:: EXERCISE DATA ::

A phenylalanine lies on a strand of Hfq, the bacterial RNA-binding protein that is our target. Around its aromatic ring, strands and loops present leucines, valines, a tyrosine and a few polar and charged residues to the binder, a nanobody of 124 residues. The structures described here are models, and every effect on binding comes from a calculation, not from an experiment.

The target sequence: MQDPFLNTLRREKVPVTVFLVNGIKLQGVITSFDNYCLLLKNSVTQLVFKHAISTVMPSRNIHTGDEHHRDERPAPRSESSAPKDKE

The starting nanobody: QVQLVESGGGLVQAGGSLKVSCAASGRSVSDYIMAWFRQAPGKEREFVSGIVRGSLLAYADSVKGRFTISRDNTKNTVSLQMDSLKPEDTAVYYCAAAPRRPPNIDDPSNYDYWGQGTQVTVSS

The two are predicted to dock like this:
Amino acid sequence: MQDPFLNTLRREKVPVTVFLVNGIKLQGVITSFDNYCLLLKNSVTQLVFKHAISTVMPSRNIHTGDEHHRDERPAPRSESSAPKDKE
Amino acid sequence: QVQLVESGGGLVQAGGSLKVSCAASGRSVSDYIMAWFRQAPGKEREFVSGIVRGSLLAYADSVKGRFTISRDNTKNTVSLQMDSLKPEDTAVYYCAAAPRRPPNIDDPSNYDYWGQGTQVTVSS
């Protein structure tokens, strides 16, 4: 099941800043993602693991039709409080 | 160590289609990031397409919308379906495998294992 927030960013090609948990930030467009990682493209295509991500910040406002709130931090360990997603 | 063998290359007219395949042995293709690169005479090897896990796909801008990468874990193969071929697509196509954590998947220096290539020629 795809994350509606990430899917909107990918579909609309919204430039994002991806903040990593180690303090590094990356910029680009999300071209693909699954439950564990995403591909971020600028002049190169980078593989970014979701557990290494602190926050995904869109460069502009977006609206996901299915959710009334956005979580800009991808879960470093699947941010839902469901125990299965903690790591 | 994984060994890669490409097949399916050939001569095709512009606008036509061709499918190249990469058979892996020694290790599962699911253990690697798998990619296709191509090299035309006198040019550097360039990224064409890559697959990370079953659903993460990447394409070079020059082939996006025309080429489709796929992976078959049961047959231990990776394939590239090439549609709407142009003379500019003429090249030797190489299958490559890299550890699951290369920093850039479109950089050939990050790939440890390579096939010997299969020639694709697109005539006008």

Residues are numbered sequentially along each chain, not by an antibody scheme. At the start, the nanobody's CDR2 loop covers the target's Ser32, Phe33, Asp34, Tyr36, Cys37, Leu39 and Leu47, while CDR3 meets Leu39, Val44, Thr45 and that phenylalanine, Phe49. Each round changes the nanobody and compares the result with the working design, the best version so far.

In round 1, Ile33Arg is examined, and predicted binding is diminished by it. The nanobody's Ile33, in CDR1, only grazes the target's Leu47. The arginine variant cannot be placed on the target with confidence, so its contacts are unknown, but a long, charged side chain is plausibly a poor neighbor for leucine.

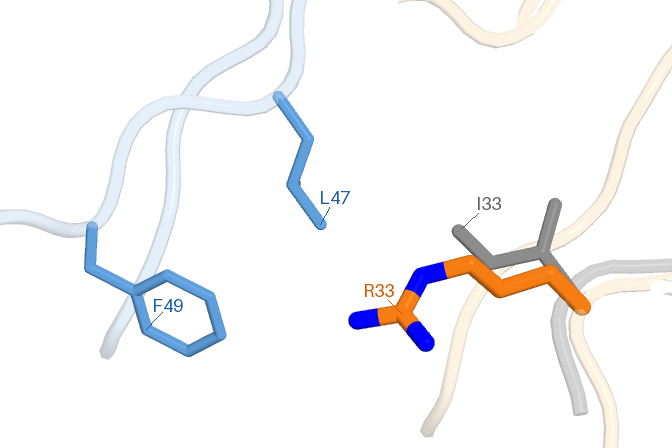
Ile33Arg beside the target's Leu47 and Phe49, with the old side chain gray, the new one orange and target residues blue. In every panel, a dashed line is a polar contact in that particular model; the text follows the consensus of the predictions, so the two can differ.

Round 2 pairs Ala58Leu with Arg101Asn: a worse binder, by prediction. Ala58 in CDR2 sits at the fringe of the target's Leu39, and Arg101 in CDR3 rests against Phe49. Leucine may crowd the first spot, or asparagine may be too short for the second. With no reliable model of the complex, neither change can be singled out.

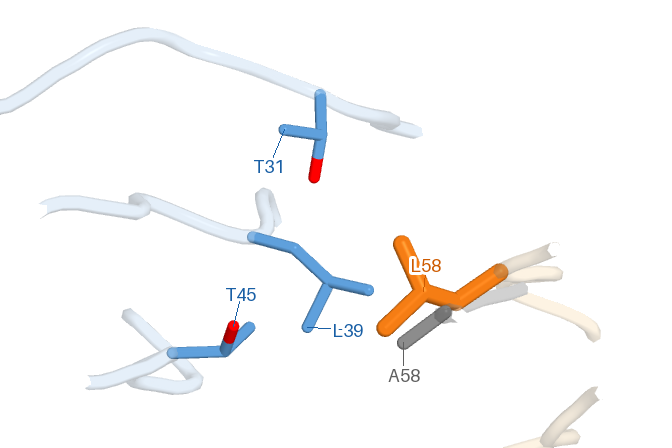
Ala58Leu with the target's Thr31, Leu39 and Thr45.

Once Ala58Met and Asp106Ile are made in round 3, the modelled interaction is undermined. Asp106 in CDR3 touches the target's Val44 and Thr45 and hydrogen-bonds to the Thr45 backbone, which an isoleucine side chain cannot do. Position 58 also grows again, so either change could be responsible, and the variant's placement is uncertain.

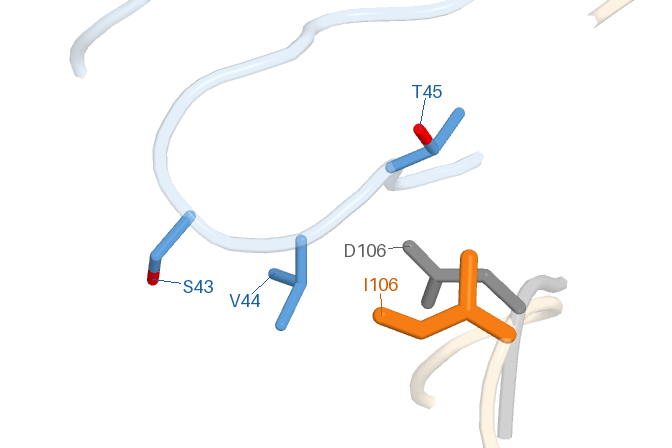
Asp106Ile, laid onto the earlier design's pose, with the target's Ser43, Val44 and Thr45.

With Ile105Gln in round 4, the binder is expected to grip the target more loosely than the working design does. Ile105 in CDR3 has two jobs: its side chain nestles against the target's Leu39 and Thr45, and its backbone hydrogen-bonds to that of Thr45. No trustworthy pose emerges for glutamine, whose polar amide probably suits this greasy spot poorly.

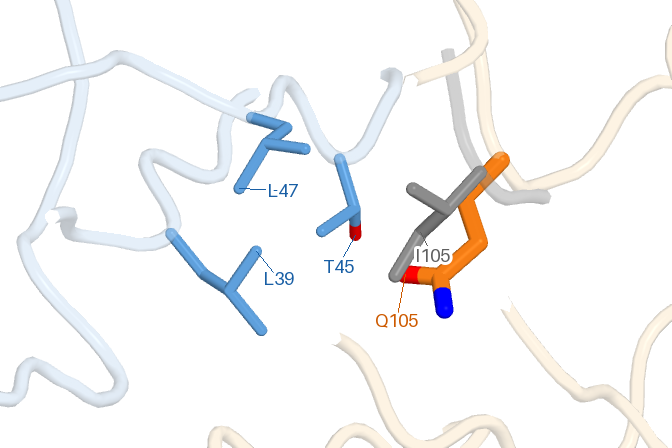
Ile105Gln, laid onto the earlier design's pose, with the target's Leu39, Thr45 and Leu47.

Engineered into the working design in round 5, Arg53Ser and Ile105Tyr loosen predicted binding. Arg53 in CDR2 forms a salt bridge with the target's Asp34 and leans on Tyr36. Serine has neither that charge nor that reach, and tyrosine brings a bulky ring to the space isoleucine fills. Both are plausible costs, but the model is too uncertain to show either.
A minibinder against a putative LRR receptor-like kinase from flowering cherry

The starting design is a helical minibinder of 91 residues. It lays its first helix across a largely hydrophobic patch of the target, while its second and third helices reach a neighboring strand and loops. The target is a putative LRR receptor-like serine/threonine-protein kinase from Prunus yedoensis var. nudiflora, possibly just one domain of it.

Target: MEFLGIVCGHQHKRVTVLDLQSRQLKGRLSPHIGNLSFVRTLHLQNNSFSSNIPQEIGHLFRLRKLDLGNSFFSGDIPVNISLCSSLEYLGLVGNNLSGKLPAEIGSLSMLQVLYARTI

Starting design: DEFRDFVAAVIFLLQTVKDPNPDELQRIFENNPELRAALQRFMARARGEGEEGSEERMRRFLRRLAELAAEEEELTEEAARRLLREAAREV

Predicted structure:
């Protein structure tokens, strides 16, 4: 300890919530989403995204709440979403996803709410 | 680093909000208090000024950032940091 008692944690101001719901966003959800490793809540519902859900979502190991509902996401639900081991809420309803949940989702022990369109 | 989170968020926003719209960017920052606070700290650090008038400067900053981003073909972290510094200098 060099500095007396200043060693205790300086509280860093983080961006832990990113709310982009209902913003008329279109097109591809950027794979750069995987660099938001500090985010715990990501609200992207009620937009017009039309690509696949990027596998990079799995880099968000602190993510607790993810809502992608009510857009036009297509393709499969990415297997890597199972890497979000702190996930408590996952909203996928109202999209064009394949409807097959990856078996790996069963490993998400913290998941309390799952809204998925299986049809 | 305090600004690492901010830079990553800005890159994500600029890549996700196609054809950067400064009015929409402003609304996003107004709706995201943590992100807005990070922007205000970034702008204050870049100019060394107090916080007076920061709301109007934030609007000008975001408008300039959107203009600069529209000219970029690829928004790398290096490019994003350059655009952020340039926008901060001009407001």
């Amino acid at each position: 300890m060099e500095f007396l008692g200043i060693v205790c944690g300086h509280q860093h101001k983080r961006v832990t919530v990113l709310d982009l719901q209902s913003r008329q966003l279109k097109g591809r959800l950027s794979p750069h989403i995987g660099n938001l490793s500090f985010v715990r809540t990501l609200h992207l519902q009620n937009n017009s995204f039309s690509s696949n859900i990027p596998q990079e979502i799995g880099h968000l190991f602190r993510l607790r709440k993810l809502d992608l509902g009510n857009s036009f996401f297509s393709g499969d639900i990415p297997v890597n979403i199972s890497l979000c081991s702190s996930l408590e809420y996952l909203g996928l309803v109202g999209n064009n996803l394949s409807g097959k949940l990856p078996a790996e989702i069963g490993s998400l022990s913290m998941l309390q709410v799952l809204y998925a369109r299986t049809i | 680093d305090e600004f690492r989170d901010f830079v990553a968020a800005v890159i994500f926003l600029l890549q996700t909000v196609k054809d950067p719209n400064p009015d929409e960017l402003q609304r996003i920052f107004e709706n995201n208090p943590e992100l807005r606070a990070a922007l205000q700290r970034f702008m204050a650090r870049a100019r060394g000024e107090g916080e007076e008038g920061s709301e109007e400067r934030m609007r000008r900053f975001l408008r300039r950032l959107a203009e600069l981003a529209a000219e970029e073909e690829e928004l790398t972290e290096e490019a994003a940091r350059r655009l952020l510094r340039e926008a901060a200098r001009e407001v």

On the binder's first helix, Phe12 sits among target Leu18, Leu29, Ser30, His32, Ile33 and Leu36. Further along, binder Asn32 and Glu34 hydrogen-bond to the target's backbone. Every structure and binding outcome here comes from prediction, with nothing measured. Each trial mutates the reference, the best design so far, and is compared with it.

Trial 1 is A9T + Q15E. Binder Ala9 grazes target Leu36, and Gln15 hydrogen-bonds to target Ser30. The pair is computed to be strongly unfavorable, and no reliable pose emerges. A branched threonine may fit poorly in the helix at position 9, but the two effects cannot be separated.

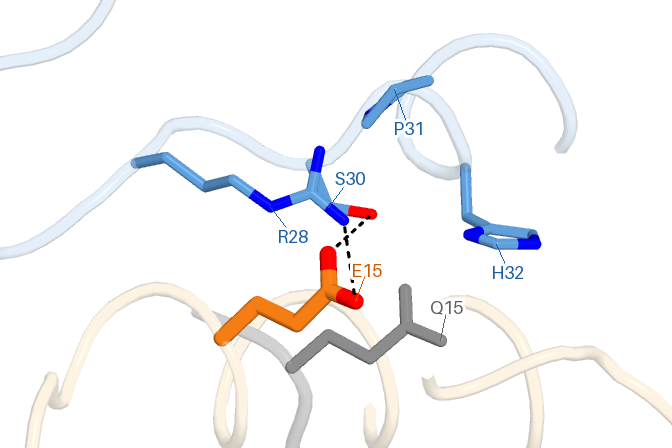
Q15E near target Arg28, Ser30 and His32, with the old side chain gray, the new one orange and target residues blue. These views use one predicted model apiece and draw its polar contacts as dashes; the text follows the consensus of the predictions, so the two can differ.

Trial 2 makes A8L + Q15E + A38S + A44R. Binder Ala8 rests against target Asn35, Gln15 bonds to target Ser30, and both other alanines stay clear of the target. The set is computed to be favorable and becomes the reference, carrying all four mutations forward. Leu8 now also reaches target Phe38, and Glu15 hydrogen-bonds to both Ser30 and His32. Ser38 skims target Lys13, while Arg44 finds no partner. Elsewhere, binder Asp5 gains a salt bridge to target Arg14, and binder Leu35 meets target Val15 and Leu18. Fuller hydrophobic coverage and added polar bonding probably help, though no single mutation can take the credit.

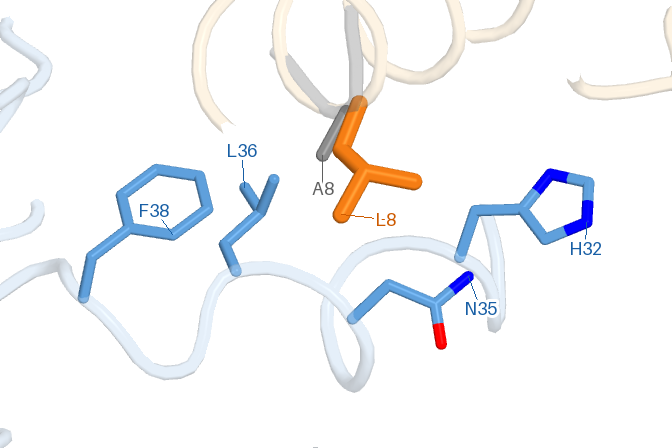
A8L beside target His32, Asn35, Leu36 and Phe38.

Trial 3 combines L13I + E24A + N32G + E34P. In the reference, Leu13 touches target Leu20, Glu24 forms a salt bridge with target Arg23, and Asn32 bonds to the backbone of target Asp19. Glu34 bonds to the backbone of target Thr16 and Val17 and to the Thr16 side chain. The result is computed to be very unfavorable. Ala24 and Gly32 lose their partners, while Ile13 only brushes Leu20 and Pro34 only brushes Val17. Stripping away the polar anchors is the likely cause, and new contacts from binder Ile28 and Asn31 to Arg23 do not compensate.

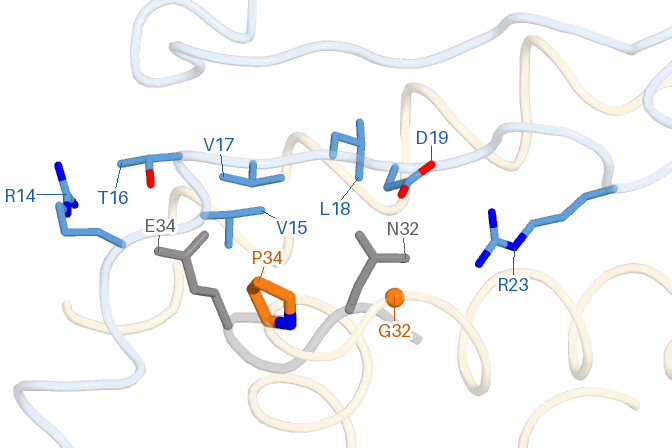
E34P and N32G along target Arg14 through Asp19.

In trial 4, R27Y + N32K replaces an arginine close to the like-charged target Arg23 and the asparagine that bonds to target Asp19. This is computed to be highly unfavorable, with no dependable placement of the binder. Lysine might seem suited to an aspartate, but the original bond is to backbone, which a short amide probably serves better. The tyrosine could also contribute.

:::

--- EXERCISE DESCRIPTION ---
Write down exactly the span of lines above from the one containing "Engineered into the" to the one containing "A minibinder against", both ends included.

--- EXPECTED ANSWER ---
Engineered into the working design in round 5, Arg53Ser and Ile105Tyr loosen predicted binding. Arg53 in CDR2 forms a salt bridge with the target's Asp34 and leans on Tyr36. Serine has neither that charge nor that reach, and tyrosine brings a bulky ring to the space isoleucine fills. Both are plausible costs, but the model is too uncertain to show either.
A minibinder against a putative LRR receptor-like kinase from flowering cherry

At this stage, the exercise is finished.